OG started in the age 3 & 4 class (45 minutes once a week) when was not quite 4-1/2. 4 months later, she moved to the 2nd level of classes (1 hour once a week) for ages 5+. The month after she turned 5, she moved up to the last level of rec classes (1.5 hours 1-2x a week, but mostly 2x). She signed her team acceptance letter when she was not quite 6-1/2 (team practice 2.5 hours 3x a week).

YG started the 18 months-3 years class (30 minutes once a week) at 17 months and 6 days old. She moved up to the age 3 & 4 class at not quite 2-1/2. She moved up to the 1st level of rec classes right after she turned 4. 5 months later, during a lot of schools' spring programs, team attendance was very low. She got to do vault with the 2 team girls in old Level 4 (handstand to flatback vault) that were there. She did well. The next week, she was moved up to the 2nd level of classes. She moved up to the last level of rec 2 months after she turned 5. She signed her team acceptance letter when she was 6 years and 5 months old.
Unless you are planning on switching gyms, I think you'd be better off trying to get extra classes at the same gym. It would show you are more serious about learning quicker - going to multiple gyms they won't know that.
TBH if she's keen on competing and one of the other gyms will let her join the team, go there. You can always change gyms for more opportunities when she is older. My Dd1 tried out for pre team at abig place (after being invited to try after being in a rec class for a few months) at one gym and they told us she wasn't strong enough (she was also already 7 and most of the others started at 4), but they did put her in a more advanced rec program. She did that for about a year, finished the program (supposed to be a 3 year program but they kept skipping levels in it for her), but then try outs for team were still 6 months away as they only do them for a few months of the year - so she tried out at a different gym (much smaller) and got a place on the team there. But she's level 5 now and really could be accepted at any of the other gyms in the area if we wanted to change. But she doesn't want to - it's a smaller gym but she has some lovely friends and they have great facilities. The main issue would be that they don't have a lot of people at higher levels. Level 5+ they might only have one team of 3 people, or there might not even be enough for a team. So switching might have some advantages there if she gets to higher levels.

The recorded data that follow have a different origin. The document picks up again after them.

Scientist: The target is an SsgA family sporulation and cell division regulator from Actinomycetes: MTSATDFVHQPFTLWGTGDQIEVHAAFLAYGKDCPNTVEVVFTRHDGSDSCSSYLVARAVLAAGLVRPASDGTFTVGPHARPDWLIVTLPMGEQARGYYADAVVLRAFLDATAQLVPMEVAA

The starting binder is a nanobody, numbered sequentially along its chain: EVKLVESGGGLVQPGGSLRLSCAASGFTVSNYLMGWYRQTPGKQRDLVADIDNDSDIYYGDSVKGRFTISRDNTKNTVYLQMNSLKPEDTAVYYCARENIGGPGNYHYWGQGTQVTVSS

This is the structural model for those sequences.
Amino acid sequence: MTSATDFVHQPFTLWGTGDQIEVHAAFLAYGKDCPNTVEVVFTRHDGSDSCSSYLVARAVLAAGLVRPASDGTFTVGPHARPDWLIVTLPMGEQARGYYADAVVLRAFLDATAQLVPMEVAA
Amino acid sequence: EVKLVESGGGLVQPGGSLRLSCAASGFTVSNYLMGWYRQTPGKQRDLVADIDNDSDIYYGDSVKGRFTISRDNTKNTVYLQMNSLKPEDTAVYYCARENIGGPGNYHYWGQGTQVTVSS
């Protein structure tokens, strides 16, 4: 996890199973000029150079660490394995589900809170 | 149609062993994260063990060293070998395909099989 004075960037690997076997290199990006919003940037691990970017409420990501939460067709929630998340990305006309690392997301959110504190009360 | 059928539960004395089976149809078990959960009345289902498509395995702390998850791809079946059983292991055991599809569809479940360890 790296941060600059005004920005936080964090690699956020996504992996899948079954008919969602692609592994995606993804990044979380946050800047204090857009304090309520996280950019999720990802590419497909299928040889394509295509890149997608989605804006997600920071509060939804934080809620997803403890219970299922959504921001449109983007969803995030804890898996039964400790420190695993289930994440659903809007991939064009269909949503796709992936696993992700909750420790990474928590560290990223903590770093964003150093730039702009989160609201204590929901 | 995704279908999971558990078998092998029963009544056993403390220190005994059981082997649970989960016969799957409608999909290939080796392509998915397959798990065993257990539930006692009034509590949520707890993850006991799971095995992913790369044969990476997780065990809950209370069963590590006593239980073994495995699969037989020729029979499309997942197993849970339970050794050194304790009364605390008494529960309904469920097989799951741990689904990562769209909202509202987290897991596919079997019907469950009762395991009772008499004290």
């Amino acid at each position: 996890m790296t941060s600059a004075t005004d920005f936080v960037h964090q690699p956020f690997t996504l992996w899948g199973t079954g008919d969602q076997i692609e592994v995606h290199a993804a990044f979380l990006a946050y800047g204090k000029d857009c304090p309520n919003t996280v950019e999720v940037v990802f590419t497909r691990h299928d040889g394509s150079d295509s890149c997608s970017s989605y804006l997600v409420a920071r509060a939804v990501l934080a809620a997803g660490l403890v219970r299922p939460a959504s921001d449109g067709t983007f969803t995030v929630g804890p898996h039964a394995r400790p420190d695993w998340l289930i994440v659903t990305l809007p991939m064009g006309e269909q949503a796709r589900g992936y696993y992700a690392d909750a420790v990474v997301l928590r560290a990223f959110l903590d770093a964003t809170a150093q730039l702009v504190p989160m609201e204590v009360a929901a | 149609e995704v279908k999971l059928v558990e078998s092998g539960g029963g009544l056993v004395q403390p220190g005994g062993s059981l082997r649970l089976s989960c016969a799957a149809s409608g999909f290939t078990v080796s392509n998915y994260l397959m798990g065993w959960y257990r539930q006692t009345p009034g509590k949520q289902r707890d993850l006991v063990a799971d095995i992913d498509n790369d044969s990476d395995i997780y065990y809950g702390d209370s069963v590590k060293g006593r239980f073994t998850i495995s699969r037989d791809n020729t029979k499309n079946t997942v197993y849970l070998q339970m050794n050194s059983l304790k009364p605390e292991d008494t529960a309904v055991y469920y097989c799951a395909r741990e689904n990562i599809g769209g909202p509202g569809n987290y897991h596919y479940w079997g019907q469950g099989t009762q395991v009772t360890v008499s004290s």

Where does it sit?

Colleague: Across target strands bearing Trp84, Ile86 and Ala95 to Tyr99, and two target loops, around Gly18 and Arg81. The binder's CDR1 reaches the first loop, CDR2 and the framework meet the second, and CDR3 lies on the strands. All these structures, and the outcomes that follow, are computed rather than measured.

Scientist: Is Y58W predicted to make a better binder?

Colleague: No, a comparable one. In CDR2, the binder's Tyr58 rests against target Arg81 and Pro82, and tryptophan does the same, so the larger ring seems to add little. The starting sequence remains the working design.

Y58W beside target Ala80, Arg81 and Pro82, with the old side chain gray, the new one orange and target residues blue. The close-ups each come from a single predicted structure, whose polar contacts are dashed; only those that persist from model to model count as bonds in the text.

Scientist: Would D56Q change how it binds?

My gym is big on age groups too for rec classes. Dd2 doesn't do WAG gym anymore, but does trampoline gymnastics and is still in the "beginner" 7-10 year old class despite grading level 3. She was also doing level 2 and learning level 3 in the 4-7 year old "junior" class. Yet someone starting at age 10 would go straight into the "intermediate" 10-12 class. I know one kid who has graded level 5 is still in the intermediate class because she's not 13 yet so can't do the "advanced" 13+ class.

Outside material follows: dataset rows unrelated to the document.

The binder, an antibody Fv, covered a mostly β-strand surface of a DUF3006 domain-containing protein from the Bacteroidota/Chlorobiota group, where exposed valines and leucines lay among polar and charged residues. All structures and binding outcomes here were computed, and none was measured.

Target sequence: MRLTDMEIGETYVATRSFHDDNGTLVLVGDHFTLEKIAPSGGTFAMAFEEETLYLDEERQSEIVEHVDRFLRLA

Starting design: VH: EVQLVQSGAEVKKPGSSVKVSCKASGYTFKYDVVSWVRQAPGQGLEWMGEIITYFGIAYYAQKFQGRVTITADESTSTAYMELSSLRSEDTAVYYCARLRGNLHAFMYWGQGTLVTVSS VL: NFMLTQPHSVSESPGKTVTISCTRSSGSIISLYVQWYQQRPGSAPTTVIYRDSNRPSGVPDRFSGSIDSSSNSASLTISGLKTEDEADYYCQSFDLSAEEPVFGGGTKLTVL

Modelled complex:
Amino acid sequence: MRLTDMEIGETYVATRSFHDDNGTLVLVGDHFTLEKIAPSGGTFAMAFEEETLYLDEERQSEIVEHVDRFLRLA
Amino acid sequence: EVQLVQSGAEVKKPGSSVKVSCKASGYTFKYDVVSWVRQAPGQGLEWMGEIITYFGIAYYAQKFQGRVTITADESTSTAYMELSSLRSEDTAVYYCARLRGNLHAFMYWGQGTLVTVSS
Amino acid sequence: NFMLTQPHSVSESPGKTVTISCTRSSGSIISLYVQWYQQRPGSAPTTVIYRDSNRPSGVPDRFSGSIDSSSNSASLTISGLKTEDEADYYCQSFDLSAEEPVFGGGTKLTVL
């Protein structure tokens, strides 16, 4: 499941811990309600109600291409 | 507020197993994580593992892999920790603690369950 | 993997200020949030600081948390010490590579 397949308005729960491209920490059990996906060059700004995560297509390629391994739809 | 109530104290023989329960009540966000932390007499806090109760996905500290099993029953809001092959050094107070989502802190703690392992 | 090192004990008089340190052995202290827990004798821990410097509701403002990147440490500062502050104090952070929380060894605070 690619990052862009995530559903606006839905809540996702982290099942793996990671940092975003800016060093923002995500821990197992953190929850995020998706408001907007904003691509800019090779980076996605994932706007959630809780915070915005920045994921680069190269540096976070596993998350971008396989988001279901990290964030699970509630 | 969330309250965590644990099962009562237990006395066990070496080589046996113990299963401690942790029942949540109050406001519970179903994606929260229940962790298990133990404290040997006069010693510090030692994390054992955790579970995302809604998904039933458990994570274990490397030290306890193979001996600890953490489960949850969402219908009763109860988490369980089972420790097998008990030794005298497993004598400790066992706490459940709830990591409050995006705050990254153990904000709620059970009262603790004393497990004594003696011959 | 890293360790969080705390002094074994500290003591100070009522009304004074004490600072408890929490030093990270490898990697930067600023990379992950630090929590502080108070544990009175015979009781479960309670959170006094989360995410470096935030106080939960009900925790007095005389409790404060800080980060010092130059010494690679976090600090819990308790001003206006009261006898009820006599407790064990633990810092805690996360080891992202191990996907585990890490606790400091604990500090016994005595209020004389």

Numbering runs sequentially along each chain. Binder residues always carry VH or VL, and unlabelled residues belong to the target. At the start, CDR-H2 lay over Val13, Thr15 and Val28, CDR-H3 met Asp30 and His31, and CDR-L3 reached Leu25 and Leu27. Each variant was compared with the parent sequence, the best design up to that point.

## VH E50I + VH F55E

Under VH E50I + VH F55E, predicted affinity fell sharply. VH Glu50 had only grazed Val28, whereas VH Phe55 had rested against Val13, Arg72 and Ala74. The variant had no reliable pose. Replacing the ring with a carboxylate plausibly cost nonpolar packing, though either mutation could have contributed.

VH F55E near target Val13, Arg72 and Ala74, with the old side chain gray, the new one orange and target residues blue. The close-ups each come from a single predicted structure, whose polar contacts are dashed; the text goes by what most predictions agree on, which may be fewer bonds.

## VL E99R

However at least they do learn skills based on their level in whatever class they do, and the class levels are more about class lengths (junior and beginner do 1 hour, intermediate does 1.5, advanced does 2) but you can do multiple classes.
I would approach the gyms you are taking classes at and let them know your daughter is interested in team and what the process is for joining/evaluation. It may be too late at the big gym. If she’s 7 and they haven’t selected her, that ship may have sailed.